** SUPPLIED MATERIAL **
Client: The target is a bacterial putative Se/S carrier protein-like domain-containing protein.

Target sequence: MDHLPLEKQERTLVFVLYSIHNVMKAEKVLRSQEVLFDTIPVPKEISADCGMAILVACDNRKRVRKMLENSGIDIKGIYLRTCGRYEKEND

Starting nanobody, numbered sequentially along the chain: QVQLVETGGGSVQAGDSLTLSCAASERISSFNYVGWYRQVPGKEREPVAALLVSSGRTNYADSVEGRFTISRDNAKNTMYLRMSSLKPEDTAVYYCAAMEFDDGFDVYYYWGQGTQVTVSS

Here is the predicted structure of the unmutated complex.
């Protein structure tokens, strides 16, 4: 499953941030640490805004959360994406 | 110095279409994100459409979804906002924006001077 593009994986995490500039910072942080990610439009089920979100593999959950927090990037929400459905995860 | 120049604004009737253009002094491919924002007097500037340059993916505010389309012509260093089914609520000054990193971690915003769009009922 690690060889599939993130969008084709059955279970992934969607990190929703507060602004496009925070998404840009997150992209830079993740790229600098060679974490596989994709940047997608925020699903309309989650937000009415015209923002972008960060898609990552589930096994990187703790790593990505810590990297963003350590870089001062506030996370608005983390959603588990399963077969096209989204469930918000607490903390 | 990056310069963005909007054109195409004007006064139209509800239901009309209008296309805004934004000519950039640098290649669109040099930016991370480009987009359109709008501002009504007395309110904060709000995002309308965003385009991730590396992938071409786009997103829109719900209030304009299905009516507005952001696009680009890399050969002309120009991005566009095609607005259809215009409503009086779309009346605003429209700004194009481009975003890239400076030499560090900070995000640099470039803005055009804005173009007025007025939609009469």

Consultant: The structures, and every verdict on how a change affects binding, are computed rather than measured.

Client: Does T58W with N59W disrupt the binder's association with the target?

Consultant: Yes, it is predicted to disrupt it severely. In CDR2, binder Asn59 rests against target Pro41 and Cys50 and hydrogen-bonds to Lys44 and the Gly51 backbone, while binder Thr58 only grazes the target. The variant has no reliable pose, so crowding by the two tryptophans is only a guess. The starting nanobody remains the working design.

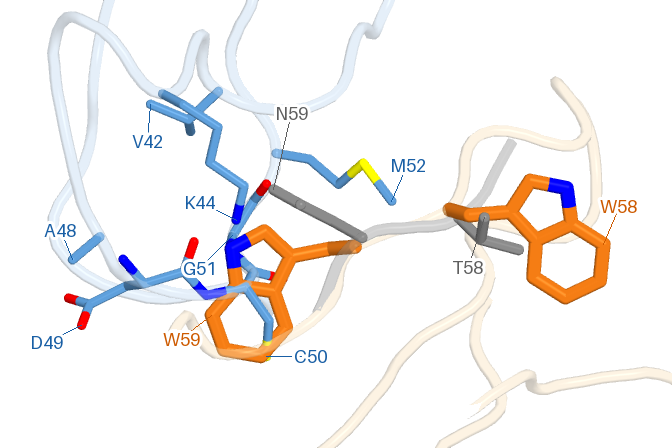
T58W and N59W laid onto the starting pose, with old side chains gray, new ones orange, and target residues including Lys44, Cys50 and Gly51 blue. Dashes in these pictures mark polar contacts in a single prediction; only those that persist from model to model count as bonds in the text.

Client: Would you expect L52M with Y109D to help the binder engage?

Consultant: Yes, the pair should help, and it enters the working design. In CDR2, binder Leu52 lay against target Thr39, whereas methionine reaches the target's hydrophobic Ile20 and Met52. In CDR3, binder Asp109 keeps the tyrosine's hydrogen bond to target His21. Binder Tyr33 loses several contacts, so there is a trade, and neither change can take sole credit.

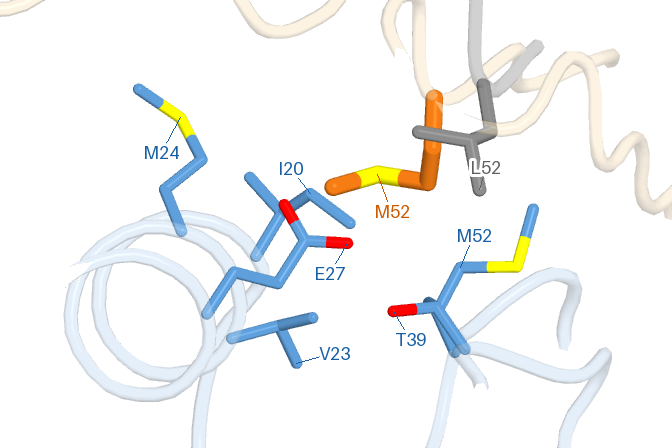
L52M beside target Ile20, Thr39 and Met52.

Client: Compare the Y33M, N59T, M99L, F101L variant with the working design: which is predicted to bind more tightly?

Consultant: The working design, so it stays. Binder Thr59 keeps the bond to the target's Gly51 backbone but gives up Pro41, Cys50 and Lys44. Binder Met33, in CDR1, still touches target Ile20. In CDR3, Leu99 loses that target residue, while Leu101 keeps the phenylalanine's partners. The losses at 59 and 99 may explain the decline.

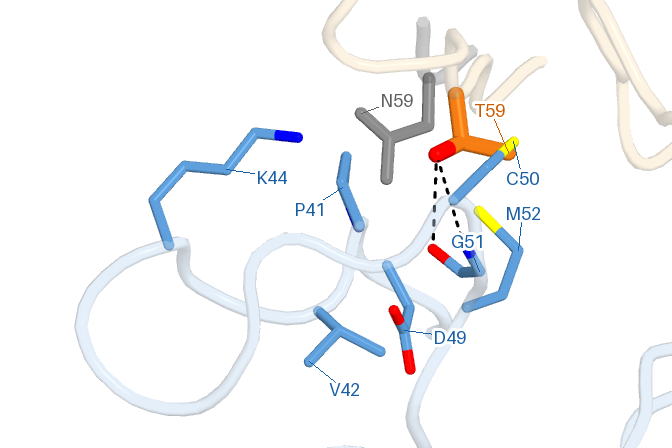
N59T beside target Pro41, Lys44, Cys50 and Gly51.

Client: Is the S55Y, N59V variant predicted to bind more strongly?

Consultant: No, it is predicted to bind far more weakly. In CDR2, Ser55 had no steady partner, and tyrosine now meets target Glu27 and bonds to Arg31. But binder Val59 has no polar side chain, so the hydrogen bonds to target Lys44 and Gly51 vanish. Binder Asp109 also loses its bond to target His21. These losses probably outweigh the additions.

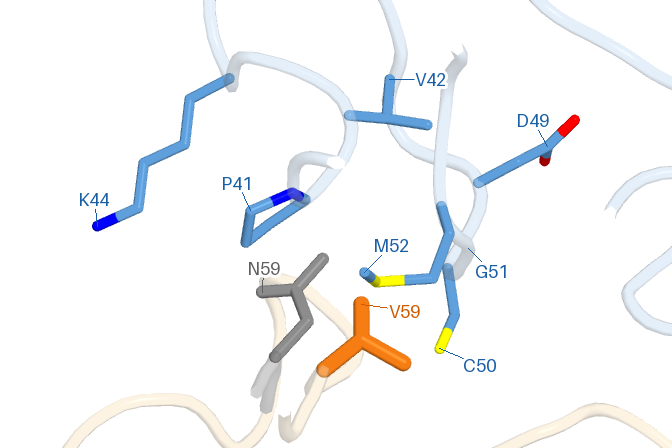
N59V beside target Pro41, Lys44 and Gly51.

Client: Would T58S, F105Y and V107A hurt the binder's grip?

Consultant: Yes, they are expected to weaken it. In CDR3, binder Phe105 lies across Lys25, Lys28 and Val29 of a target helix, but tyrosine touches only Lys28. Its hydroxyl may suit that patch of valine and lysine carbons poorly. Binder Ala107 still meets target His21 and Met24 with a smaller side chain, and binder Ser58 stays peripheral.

** WHAT YOU SHOULD DO **
Reproduce the records above exactly, from the first line to the line that holds "Starting nanobody, numbered", inclusive, and omit everything after it.

** SOLVED PROBLEM **
Client: The target is a bacterial putative Se/S carrier protein-like domain-containing protein.

Target sequence: MDHLPLEKQERTLVFVLYSIHNVMKAEKVLRSQEVLFDTIPVPKEISADCGMAILVACDNRKRVRKMLENSGIDIKGIYLRTCGRYEKEND

Starting nanobody, numbered sequentially along the chain: QVQLVETGGGSVQAGDSLTLSCAASERISSFNYVGWYRQVPGKEREPVAALLVSSGRTNYADSVEGRFTISRDNAKNTMYLRMSSLKPEDTAVYYCAAMEFDDGFDVYYYWGQGTQVTVSS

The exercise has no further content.